Calculate the temperature distribution in a silicon substrate heated by a pulsed Bessel beam with or without a microdroplet falling down.
The pulsed Bessel beam is used to heat a silicon substrate. part of the laser energe gets reflected by the ratio reflectance and the rest energe is absorbed by the silicon substrate on the surface. The heat conduction model in Cylindrical coordinates is applied to solve the temperature distribution with homogeneous boundary condition on all boundaries except on the surface heated by laser. For the surface heated by laser, the nonhomogeneous, direct heat flux boundary condition is applied. When considering a droplet falling down, the laser beam gets defocused or refocused on the silicon substrate causing decreased or enhanced local laser heating. The reflectance, absorption coefficients and refractive index of the droplet also affect the rate of decreased or enhanced local laser heating.
To get the transient and spatial temperature distribution with direct laser heating without droplet, one can put Module MyFunctions.jl and TemperatureWithoutBallLens.jl in one folder and run TemperatureWithoutBallLens.jl directly.
To get the transient and spatial temperature distribution with droplet which induces decreased or enhanced local heating, one can put Module MyFunctions.jl and TemperatureByBallLens.jl in one folder and run TemperatureByBallLens.jl directly.

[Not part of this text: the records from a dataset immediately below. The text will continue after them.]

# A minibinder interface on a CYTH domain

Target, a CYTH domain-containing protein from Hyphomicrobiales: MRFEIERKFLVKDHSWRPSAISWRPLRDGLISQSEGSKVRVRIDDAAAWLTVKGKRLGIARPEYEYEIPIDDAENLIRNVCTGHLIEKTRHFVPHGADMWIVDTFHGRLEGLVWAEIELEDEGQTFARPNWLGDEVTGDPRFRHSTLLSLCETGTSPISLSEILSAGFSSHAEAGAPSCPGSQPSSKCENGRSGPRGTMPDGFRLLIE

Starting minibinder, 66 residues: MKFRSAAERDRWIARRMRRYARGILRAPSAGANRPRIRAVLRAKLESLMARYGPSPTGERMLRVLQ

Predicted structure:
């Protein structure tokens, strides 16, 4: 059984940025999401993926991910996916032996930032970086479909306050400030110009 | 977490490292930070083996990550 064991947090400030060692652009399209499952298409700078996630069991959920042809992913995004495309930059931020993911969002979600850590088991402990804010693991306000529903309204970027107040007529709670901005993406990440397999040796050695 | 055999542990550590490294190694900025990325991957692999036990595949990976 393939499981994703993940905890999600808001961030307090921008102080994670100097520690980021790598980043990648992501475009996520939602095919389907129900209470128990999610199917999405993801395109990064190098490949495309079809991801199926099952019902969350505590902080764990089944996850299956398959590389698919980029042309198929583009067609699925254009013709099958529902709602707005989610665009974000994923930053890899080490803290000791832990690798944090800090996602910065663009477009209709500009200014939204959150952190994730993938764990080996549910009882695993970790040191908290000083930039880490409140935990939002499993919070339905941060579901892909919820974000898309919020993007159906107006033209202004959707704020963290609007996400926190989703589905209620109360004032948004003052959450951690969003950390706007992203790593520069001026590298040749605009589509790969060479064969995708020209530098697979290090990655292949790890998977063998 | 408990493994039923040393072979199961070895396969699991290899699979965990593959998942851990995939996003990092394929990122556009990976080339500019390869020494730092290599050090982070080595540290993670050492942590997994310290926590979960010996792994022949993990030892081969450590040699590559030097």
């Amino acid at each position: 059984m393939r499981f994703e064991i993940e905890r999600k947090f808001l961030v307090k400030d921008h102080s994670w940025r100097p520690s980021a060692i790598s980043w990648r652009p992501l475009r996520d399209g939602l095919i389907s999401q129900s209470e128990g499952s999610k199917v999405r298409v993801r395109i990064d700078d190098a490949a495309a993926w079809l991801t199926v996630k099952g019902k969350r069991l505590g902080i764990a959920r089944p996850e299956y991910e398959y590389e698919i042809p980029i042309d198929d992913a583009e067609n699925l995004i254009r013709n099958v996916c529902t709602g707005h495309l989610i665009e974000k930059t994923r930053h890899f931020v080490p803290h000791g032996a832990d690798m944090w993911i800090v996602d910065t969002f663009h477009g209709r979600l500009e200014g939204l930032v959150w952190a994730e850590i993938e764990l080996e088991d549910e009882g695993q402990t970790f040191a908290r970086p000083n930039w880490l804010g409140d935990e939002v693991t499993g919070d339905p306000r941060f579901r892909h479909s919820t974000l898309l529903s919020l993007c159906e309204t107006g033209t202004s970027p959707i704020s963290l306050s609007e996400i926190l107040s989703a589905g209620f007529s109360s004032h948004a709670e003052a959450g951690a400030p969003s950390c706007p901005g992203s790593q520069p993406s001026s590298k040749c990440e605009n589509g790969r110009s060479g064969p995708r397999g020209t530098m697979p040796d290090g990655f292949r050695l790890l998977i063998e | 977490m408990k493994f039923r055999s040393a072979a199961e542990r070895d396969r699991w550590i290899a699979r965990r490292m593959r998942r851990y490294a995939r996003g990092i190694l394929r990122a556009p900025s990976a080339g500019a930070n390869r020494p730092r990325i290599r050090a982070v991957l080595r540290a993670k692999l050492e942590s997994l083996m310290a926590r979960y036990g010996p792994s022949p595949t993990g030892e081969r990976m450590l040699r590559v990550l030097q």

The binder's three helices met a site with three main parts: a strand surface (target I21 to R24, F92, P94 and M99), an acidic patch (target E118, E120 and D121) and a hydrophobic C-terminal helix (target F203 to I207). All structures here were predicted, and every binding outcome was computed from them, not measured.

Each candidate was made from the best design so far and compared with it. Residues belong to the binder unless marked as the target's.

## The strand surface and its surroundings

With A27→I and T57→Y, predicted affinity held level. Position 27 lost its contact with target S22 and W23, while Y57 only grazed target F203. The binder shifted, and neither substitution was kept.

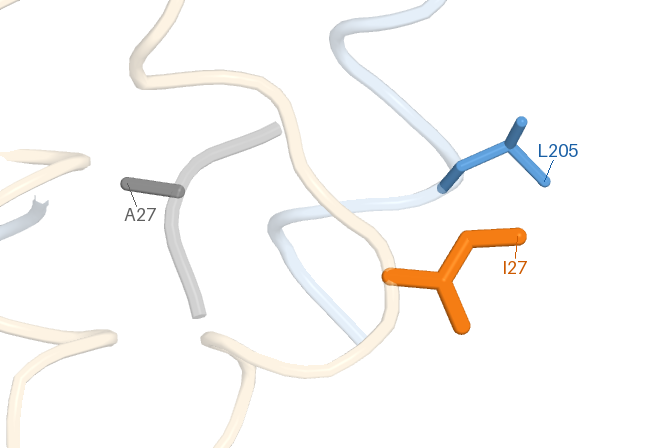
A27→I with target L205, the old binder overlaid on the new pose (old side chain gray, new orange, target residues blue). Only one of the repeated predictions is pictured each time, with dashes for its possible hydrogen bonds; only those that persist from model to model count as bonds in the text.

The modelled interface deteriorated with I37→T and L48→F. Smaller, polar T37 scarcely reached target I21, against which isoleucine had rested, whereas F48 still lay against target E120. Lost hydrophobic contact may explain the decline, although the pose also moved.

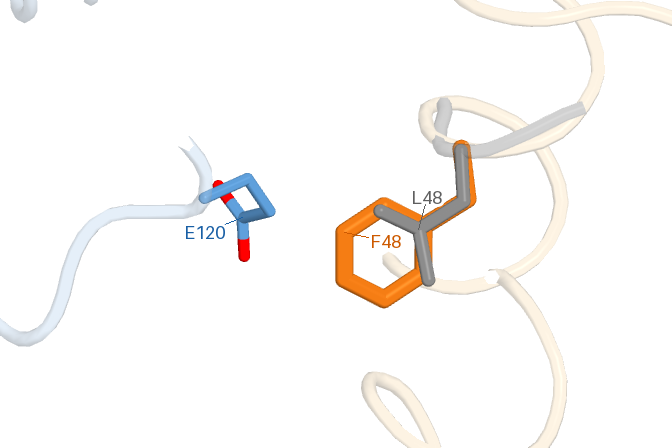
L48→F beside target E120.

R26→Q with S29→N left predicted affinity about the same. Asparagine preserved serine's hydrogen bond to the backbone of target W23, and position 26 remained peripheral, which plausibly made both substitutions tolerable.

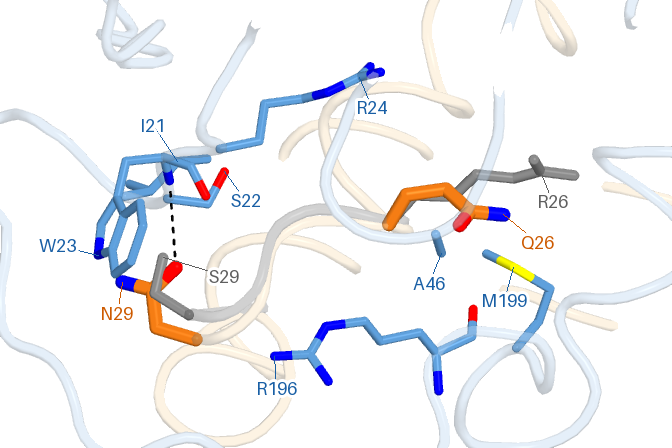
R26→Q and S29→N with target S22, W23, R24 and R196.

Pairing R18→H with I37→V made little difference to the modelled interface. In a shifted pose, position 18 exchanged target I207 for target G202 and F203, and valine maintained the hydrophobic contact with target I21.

Some modified codes to calculate temperature at one place with finner time steps or in a zoom-in area at a singler time point or several time points are put in folder Code_Extension. Once can review these codes to pick up the most relevant one for their own applications. To run the modified code, one can put Module MyFunctions.jl and the modified code (TemperatureWithoutBallLens_***.jl or TemperatureByBallLens_***.jl) in one folder and run the modified code directly.